Exercise details: Whenever a line in the entries below contains the string "earlier", copy that line.

Dataset entries:
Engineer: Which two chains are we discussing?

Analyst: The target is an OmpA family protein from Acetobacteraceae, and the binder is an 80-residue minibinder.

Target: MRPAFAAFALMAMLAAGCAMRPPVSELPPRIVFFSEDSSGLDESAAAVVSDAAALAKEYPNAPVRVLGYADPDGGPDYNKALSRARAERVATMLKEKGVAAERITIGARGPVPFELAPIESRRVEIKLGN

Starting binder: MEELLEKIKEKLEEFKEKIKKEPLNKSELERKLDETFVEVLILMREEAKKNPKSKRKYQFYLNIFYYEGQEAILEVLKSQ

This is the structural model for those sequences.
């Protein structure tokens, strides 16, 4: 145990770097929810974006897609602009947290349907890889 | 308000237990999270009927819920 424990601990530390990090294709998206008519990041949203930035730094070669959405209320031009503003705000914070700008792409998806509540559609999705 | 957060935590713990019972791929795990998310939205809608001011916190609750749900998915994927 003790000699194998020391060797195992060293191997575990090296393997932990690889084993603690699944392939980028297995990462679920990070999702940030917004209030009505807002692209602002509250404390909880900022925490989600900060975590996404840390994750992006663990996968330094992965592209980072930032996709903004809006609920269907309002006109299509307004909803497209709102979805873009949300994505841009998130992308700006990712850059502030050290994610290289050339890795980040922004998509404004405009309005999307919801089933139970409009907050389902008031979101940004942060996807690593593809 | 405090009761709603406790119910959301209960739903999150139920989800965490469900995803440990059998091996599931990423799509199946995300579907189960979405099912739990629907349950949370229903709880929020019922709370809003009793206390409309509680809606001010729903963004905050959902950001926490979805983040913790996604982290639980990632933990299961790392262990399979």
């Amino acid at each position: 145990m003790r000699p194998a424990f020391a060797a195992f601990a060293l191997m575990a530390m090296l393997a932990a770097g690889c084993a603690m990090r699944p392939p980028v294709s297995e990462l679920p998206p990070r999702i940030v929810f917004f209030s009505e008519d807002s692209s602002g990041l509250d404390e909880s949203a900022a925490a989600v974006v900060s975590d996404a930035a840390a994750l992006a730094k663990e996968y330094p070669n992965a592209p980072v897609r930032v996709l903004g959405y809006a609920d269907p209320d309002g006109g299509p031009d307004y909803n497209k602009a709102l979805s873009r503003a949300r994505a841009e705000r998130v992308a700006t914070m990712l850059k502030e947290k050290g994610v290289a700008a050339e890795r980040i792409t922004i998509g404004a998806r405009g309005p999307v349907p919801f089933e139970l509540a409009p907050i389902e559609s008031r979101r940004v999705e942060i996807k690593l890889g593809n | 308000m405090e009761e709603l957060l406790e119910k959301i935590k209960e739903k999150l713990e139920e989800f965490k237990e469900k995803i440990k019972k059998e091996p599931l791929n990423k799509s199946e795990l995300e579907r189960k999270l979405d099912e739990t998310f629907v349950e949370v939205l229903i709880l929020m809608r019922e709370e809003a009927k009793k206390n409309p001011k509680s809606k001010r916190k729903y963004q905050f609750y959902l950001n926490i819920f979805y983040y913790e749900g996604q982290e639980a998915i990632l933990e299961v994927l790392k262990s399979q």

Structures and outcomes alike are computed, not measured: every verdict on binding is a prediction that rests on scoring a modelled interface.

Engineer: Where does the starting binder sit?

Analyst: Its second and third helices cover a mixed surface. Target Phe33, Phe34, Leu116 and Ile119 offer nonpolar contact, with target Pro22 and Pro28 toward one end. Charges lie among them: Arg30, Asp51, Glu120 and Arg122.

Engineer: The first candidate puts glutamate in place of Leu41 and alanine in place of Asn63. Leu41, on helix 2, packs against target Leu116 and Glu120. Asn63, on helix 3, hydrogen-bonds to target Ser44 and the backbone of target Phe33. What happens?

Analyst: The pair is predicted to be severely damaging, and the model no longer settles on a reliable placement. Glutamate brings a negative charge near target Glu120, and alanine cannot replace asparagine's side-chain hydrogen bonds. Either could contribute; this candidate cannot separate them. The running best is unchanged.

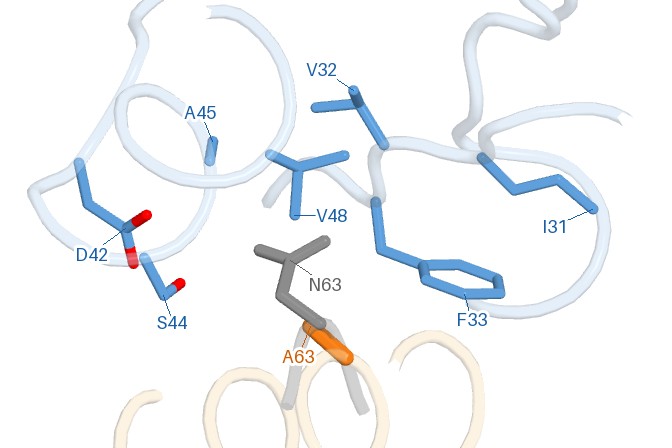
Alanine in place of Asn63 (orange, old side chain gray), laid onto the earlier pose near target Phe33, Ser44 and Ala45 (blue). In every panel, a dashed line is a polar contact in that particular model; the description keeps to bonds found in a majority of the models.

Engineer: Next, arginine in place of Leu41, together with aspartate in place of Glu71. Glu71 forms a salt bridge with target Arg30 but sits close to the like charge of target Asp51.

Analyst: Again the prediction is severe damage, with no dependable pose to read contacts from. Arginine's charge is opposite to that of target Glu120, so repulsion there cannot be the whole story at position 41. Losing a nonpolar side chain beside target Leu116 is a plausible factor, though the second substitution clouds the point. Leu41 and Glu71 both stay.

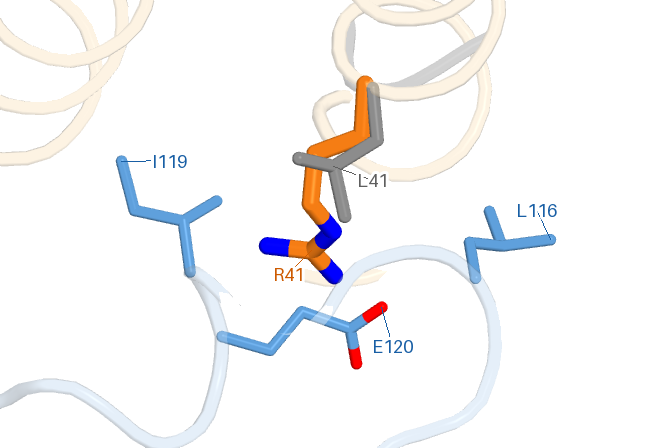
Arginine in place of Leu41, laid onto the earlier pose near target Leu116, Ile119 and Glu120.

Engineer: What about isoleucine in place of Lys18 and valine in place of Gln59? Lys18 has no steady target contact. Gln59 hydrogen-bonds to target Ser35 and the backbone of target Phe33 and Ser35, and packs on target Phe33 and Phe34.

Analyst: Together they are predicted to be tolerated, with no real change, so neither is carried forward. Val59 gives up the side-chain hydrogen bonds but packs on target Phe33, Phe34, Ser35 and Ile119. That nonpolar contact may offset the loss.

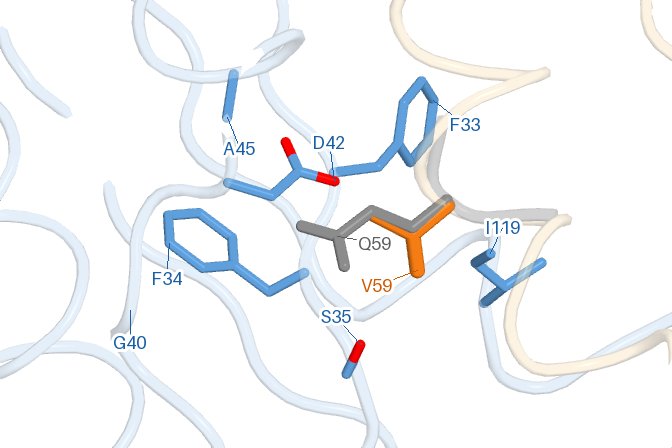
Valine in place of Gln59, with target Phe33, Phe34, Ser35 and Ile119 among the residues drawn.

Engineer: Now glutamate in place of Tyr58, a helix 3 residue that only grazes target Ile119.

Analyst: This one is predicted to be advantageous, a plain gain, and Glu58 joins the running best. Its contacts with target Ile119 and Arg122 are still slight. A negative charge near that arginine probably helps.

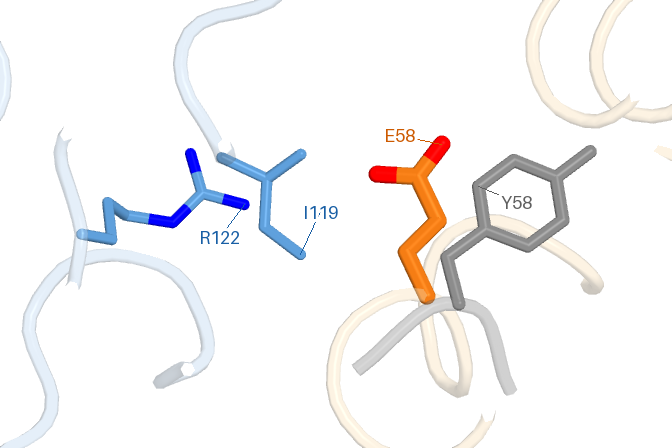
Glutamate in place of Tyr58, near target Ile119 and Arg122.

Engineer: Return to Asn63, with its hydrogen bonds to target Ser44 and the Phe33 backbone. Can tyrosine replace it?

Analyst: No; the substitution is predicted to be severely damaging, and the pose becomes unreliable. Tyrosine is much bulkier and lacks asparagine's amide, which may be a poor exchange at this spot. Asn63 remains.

Task result:
Alanine in place of Asn63 (orange, old side chain gray), laid onto the earlier pose near target Phe33, Ser44 and Ala45 (blue). In every panel, a dashed line is a polar contact in that particular model; the description keeps to bonds found in a majority of the models.
Arginine in place of Leu41, laid onto the earlier pose near target Leu116, Ile119 and Glu120.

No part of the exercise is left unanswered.